From Complexity to Compliance: Regulatory and Validation Challenges for Biomarker Assays and Novel Modalities
Biomarker assays are playing a larger role than ever in modern drug development, supporting patient selection, dose optimization, and clinical decision-making. At the same time, new therapeutic modalities — such as gene therapies, oligonucleotides, and bispecific antibodies — introduce assay formats that regulators are still learning to evaluate. The result is a challenging but opportunity-rich landscape for developers.
Despite the release of ICH M10, many gray areas remain for nontraditional modalities. Biomarker assays often require ultra-high sensitivity, and they frequently suffer from matrix interference, cross-reactivity, or variable expression in diseased tissues. Cell- and gene-therapy assays bring even more complexity: viral vector quantification, potency measurements, and immunogenicity readouts that can vary widely between labs and patient populations.
Regulators are responding by raising expectations. Agencies increasingly expect “context-of-use” justification — a clear explanation of why a particular assay was chosen and how its performance supports a clinical or regulatory endpoint. Data-integrity requirements are also intensifying, with digital audit trails and automated workflows gradually becoming the norm.
For developers, success comes down to early planning and proactive risk mitigation. Building orthogonal confirmation into the validation package, establishing strong reference standards, and updating validation parameters as clinical understanding evolves are all essential.
Analytical consultants play a key role in navigating these complexities.

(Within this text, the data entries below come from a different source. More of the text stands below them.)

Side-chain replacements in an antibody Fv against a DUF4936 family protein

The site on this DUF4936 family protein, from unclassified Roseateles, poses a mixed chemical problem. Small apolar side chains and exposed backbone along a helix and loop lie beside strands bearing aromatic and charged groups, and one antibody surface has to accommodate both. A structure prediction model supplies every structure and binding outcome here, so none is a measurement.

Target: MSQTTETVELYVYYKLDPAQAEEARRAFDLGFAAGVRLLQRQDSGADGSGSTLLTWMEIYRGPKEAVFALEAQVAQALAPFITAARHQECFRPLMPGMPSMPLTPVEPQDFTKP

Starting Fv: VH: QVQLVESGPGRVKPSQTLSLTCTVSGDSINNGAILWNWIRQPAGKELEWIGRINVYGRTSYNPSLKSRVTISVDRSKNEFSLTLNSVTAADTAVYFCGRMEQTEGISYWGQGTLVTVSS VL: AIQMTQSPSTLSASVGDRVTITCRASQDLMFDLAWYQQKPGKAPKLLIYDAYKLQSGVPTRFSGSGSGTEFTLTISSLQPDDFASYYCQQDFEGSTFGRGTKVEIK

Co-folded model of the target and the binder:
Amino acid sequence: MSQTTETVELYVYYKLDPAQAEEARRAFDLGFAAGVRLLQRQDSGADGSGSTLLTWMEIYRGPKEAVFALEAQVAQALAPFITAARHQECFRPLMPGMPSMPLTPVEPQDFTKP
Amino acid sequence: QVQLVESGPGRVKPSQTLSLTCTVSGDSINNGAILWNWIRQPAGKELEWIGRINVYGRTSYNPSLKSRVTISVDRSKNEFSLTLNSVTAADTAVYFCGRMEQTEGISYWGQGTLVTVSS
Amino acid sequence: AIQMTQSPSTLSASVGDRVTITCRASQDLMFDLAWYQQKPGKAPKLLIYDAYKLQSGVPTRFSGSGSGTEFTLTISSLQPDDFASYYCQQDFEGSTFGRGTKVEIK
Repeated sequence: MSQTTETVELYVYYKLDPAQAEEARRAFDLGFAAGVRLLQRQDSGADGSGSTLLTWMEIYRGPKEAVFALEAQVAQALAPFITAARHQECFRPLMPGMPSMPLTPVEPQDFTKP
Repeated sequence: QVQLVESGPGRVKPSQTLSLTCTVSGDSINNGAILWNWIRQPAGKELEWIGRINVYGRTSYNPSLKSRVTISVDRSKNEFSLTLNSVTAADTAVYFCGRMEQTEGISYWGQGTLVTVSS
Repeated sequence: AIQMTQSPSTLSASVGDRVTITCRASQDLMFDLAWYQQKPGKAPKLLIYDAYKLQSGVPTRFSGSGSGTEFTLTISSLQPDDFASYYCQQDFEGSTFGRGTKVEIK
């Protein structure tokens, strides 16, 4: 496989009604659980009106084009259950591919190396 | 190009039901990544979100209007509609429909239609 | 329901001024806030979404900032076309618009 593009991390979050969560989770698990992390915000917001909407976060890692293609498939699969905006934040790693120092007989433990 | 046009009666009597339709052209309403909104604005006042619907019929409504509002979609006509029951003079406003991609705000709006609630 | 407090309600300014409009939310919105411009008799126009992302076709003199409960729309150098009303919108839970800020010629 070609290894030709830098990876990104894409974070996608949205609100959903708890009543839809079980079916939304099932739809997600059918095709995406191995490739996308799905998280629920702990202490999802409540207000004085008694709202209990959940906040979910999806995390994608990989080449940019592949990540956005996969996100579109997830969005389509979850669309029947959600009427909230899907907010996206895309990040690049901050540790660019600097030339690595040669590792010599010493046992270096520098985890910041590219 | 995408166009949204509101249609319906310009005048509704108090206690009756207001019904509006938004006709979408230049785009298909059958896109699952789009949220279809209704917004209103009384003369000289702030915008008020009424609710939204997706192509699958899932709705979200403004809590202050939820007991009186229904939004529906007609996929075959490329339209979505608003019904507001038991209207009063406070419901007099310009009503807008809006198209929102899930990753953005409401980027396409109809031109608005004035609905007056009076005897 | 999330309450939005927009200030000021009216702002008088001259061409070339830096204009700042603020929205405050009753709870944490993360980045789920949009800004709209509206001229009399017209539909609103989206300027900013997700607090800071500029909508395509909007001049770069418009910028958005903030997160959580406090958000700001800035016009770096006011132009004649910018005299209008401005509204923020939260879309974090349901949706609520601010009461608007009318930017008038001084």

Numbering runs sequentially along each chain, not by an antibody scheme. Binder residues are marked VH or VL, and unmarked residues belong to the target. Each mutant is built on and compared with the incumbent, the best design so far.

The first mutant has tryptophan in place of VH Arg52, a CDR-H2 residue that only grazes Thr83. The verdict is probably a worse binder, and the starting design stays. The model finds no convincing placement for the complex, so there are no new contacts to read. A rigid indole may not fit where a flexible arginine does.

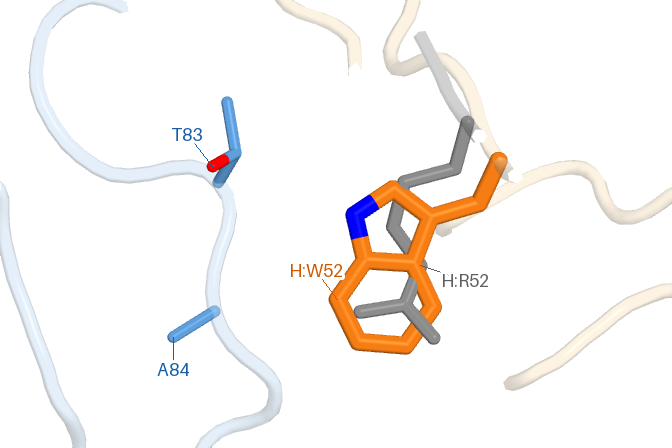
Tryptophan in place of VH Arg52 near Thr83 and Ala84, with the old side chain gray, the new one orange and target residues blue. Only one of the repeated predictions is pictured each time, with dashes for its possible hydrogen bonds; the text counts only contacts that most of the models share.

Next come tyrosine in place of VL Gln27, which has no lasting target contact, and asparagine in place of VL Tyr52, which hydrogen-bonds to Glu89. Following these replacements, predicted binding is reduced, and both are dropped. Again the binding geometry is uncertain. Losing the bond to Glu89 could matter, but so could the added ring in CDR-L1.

They help teams design validation strategies that satisfy regulators, prepare clear documentation for submissions, evaluate assay risks, and ensure smooth technology transfer across internal and external sites. Consultants can also serve as the scientific interface during regulatory interactions — a major advantage for smaller companies without dedicated internal resources.
Biomarker assays will only grow more important as precision medicine expands. Understanding — and anticipating — the regulatory expectations behind them is now a core part of successful development.